Calculator Input
Use commas, spaces, new lines, or semicolons between numbers.
Example Data Table
This sample can be loaded directly into the calculator with the example button.
| Obs | Actual | Predicted | Weight | Residual | Absolute Error |
|---|---|---|---|---|---|
| 1 | 120.00 | 118.00 | 1.00 | 2.00 | 2.00 |
| 2 | 135.00 | 140.00 | 1.20 | -5.00 | 5.00 |
| 3 | 150.00 | 148.00 | 0.90 | 2.00 | 2.00 |
| 4 | 160.00 | 158.00 | 1.10 | 2.00 | 2.00 |
| 5 | 175.00 | 180.00 | 1.40 | -5.00 | 5.00 |
| 6 | 190.00 | 192.00 | 1.00 | -2.00 | 2.00 |
| 7 | 205.00 | 201.00 | 1.30 | 4.00 | 4.00 |
| 8 | 220.00 | 225.00 | 1.20 | -5.00 | 5.00 |
| 9 | 235.00 | 230.00 | 0.80 | 5.00 | 5.00 |
| 10 | 250.00 | 247.00 | 1.10 | 3.00 | 3.00 |
Formula Used
Residual: eᵢ = yᵢ - ŷᵢ
Absolute Error: |eᵢ|
Squared Error: eᵢ²
MAE: (1/n) Σ |eᵢ|
MSE: (1/n) Σ eᵢ²
RMSE: √MSE
Bias: (1/n) Σ eᵢ
MAPE: (100/n) Σ |eᵢ / yᵢ| for nonzero actual values.
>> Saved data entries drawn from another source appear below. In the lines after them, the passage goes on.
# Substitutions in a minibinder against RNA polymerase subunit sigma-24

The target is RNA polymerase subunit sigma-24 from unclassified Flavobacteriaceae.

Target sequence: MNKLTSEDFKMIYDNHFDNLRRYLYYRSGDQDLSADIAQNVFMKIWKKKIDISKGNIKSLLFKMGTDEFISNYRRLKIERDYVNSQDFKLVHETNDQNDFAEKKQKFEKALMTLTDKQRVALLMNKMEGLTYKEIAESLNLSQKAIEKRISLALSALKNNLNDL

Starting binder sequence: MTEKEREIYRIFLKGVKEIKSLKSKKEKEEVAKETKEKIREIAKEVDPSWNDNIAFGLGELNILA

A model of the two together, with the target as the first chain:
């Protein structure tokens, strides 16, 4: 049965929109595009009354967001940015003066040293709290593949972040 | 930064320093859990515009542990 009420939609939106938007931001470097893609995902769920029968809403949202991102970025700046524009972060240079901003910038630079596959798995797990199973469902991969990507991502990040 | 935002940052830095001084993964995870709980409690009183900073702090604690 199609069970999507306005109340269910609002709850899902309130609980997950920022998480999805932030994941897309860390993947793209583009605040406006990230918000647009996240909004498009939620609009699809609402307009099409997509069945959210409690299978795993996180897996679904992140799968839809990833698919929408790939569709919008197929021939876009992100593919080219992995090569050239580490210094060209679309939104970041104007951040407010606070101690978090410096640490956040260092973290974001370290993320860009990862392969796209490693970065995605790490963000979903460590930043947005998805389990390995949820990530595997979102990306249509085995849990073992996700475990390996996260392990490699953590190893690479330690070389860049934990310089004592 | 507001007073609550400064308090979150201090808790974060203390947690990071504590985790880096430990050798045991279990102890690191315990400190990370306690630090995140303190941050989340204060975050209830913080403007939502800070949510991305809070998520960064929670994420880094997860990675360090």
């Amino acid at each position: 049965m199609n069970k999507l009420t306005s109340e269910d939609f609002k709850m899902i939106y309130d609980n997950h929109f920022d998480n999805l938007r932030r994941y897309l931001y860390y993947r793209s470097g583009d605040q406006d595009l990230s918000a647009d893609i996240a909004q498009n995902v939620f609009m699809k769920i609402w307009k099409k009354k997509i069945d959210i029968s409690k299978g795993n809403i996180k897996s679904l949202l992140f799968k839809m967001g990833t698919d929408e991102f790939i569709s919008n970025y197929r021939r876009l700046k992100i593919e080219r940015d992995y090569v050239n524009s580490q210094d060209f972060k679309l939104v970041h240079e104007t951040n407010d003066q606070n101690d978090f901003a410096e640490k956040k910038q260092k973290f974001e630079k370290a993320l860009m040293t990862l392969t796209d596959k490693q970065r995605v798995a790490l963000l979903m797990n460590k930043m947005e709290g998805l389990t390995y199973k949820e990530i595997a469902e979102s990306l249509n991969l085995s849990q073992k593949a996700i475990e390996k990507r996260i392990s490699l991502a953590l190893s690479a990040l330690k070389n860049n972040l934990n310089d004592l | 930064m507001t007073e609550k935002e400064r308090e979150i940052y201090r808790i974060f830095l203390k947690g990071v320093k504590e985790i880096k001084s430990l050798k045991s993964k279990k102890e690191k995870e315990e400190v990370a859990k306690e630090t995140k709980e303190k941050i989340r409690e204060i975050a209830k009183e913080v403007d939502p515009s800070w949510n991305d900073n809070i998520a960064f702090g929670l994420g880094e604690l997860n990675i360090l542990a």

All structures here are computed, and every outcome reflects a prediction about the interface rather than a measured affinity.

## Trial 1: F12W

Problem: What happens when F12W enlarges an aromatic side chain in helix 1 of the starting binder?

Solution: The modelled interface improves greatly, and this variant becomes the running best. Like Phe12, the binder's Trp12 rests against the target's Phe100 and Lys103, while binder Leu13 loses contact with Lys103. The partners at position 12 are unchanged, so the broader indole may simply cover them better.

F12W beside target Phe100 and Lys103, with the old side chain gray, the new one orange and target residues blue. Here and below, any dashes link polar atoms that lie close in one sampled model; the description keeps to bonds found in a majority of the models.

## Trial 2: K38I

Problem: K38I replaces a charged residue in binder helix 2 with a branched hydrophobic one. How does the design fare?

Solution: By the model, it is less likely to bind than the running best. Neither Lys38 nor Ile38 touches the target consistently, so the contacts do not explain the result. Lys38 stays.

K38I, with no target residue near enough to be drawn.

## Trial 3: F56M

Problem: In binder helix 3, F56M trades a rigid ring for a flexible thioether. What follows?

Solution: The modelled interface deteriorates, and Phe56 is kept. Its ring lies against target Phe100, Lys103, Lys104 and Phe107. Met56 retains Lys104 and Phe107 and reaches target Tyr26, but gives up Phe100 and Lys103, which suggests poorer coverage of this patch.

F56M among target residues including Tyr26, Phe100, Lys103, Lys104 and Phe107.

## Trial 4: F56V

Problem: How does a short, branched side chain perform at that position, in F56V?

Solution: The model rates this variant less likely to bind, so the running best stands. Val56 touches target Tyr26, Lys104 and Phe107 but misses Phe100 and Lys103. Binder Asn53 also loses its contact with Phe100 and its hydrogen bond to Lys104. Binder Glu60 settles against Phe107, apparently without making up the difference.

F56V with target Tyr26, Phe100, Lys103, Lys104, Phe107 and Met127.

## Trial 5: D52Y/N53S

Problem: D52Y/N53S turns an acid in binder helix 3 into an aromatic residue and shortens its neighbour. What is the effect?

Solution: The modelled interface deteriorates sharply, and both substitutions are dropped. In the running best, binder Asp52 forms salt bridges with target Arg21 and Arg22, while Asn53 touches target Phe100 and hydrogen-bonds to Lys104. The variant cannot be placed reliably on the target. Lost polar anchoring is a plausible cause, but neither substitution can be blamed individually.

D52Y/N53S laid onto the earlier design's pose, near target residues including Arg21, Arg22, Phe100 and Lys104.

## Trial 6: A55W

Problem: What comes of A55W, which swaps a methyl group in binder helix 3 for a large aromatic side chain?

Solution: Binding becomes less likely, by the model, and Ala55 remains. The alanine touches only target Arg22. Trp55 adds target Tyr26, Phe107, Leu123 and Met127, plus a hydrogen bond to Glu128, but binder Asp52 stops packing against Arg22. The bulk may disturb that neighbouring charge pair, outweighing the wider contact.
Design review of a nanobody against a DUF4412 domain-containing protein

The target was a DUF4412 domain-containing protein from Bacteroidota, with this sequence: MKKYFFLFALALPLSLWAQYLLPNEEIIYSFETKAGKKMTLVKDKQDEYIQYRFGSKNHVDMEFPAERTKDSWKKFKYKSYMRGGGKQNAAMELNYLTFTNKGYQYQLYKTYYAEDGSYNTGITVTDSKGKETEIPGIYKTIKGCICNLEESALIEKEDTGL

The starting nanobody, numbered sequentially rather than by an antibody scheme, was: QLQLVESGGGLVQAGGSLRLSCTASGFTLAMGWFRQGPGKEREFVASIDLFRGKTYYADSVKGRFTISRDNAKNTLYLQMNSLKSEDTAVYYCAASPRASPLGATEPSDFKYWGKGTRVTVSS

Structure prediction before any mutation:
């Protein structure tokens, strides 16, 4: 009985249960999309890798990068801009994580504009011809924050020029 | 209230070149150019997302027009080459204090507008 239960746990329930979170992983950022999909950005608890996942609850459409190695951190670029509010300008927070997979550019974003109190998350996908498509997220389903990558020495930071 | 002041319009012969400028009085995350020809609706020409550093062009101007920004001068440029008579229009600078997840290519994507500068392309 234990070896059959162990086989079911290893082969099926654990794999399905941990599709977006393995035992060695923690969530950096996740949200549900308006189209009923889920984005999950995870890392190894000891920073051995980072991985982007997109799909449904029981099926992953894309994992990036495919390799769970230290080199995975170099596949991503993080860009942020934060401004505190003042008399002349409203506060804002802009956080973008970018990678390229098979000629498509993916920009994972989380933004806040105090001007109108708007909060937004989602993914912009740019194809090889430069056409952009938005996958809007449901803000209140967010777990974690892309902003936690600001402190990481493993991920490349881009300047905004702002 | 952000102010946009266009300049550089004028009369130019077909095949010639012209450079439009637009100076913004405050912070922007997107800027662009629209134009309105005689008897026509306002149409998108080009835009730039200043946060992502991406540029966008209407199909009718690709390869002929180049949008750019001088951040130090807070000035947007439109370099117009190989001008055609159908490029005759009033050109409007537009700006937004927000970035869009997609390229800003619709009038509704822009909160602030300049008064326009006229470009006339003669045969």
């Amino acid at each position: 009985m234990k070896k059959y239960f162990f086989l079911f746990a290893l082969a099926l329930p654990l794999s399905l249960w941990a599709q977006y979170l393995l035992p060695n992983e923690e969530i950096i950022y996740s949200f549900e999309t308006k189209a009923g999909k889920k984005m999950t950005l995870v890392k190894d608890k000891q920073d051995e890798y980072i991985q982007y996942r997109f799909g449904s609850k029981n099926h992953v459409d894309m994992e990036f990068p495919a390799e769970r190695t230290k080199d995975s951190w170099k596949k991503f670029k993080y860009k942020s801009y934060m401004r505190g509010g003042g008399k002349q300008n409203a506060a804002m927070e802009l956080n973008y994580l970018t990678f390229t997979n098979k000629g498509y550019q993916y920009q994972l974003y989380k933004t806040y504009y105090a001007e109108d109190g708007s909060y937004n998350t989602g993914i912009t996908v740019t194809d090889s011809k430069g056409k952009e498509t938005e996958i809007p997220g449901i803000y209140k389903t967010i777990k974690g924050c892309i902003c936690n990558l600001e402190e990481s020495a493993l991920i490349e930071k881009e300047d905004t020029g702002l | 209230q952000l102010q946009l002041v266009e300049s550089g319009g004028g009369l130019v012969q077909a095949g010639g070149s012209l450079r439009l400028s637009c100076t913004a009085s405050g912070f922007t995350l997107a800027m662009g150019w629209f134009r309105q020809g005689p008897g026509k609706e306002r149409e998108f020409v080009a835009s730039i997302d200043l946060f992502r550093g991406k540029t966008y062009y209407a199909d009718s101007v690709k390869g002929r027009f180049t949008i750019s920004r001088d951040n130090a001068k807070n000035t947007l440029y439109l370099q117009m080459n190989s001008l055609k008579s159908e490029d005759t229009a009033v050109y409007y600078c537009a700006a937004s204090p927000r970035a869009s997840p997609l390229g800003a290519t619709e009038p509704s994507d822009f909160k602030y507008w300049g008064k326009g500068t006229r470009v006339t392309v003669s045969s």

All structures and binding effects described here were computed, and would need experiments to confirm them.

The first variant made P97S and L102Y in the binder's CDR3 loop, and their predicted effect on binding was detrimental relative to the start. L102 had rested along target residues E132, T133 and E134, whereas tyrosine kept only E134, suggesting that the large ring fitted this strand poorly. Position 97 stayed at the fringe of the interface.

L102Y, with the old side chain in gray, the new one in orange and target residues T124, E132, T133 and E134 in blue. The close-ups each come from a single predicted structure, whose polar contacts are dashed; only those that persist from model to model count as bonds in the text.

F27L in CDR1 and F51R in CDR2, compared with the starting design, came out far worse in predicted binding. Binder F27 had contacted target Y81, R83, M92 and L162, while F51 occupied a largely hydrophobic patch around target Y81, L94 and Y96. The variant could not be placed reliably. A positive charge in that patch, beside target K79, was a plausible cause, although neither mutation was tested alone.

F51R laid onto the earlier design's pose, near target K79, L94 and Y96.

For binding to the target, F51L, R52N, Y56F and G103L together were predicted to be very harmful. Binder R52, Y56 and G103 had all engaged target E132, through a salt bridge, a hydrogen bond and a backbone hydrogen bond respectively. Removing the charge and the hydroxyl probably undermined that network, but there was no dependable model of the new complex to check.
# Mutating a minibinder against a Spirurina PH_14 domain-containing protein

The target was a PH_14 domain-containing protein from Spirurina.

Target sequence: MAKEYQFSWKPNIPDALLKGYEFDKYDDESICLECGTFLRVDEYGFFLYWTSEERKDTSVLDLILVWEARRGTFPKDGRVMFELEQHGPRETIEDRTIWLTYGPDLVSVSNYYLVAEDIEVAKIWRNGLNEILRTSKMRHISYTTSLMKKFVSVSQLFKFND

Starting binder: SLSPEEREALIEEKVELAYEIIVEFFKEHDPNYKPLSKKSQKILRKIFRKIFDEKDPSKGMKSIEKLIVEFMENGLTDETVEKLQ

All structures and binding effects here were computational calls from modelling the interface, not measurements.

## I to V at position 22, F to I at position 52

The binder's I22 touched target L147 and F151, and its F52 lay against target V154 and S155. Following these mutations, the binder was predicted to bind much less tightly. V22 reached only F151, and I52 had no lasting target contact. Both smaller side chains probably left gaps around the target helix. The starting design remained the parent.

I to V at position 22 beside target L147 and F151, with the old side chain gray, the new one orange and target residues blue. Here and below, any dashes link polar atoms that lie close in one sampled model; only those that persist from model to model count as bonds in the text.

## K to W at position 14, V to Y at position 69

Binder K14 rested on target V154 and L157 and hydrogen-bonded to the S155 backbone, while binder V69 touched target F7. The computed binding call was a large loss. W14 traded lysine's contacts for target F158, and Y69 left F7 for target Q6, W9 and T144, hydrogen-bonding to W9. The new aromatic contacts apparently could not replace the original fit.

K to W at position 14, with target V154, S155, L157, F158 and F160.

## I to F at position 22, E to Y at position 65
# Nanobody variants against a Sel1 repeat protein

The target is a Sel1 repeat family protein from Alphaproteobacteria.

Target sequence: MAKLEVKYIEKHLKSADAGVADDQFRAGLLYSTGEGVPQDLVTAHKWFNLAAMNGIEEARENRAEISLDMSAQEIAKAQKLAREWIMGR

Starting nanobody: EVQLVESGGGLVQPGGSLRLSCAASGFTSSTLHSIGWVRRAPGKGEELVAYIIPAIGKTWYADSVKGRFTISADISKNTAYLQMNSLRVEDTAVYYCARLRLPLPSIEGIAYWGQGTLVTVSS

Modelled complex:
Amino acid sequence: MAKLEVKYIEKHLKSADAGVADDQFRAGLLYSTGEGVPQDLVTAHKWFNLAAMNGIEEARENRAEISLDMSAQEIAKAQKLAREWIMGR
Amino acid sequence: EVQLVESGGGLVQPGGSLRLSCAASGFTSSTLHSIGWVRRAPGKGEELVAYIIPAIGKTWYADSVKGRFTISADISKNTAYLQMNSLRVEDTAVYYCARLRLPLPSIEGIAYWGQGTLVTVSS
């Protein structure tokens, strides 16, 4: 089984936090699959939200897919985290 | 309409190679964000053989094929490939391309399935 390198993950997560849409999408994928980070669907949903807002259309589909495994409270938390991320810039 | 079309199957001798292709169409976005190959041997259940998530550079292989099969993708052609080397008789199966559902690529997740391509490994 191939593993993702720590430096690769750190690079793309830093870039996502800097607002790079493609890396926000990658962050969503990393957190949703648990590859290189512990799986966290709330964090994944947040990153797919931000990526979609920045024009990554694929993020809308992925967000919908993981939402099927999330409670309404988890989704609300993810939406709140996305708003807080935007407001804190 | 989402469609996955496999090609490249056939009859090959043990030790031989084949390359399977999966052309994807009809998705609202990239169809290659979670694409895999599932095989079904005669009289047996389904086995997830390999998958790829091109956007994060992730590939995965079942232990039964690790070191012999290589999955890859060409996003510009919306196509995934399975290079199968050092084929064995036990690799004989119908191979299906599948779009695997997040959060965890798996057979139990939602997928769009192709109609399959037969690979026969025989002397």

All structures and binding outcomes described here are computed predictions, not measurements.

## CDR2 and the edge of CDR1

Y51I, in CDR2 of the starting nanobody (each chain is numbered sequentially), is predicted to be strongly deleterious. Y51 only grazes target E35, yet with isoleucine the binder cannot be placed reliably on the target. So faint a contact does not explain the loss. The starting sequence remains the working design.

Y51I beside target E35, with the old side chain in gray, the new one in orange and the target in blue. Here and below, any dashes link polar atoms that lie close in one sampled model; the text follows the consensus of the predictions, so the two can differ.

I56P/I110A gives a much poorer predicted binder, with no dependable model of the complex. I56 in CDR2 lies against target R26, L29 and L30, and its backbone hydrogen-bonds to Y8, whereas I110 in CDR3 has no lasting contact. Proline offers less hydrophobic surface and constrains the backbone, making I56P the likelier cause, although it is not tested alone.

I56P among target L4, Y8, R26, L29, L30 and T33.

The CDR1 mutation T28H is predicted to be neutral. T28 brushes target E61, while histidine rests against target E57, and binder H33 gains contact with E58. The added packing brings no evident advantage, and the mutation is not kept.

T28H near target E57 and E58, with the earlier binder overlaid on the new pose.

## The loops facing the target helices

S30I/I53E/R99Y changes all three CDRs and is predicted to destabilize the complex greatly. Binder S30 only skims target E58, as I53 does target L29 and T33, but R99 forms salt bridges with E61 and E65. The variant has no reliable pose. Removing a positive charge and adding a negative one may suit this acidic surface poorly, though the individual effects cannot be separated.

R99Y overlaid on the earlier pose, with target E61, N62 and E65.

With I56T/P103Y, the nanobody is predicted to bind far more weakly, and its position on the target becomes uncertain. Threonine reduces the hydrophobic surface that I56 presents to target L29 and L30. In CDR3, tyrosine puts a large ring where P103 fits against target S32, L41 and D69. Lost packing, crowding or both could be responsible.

sMAPE: (100/n) Σ |yᵢ - ŷᵢ| / ((|yᵢ| + |ŷᵢ|)/2)
WAPE: 100 × Σ |eᵢ| / Σ |yᵢ|
R²: 1 - SSE / TSS, where SSE = Σ eᵢ² and TSS = Σ (yᵢ - ȳ)².
Weighted metrics: replace the simple mean with Σ(wᵢ × metricᵢ) / Σwᵢ.
Lower MAE, RMSE, and WAPE usually indicate tighter predictions. Bias reveals directional drift, while R² summarizes fit relative to the actual series variance.
How to Use This Calculator
Paste the actual values into the first field and the predicted values into the second. Keep both series in the same order so each observation matches correctly.
Add optional weights when some observations deserve more influence, such as higher revenue accounts, larger contracts, or measurements with stronger confidence.
Choose the number of decimal places, click Calculate Metrics, and review the result section displayed above the form. The calculator shows metric cards, detailed tables, and Plotly graphs immediately.
Use the CSV button to export the observation table and summary metrics. Use the PDF button to save the visible results block as a shareable report.
Frequently Asked Questions
1) What is the difference between MAE and RMSE?
MAE averages absolute misses evenly. RMSE squares errors first, so large misses matter much more. Use RMSE when big outliers should carry stronger penalties.
2) Why can MAPE show “Not available”?
MAPE divides by actual values. When an actual value equals zero, that row cannot contribute safely. The calculator excludes those rows and reports how many remained valid.
3) When should I use sMAPE instead of MAPE?
sMAPE is often better when values vary greatly or predictions can sit near zero. It uses both actual and predicted magnitudes to reduce asymmetry.
4) What does a positive bias mean?
Bias uses actual minus predicted. A positive result means predictions tend to be lower than actual values overall. A negative result suggests overprediction.
5) Should I trust R² alone?
No. R² describes variance explained, not the whole error story. Pair it with MAE, RMSE, and bias to understand scale, stability, and directional drift.
6) What are weighted metrics for?
Weighted metrics give selected observations more influence. This helps when some rows represent higher business value, larger exposure, or more reliable measurements.
7) Why does RMSLE require special values?
RMSLE uses logarithms of one plus each value. Values must stay above minus one. It is useful when proportional misses matter more than absolute misses.
8) What does the residual graph show?
It shows signed errors by observation. Random scatter around zero usually looks healthier. Repeating patterns can suggest drift, seasonality, nonlinearity, or missing features.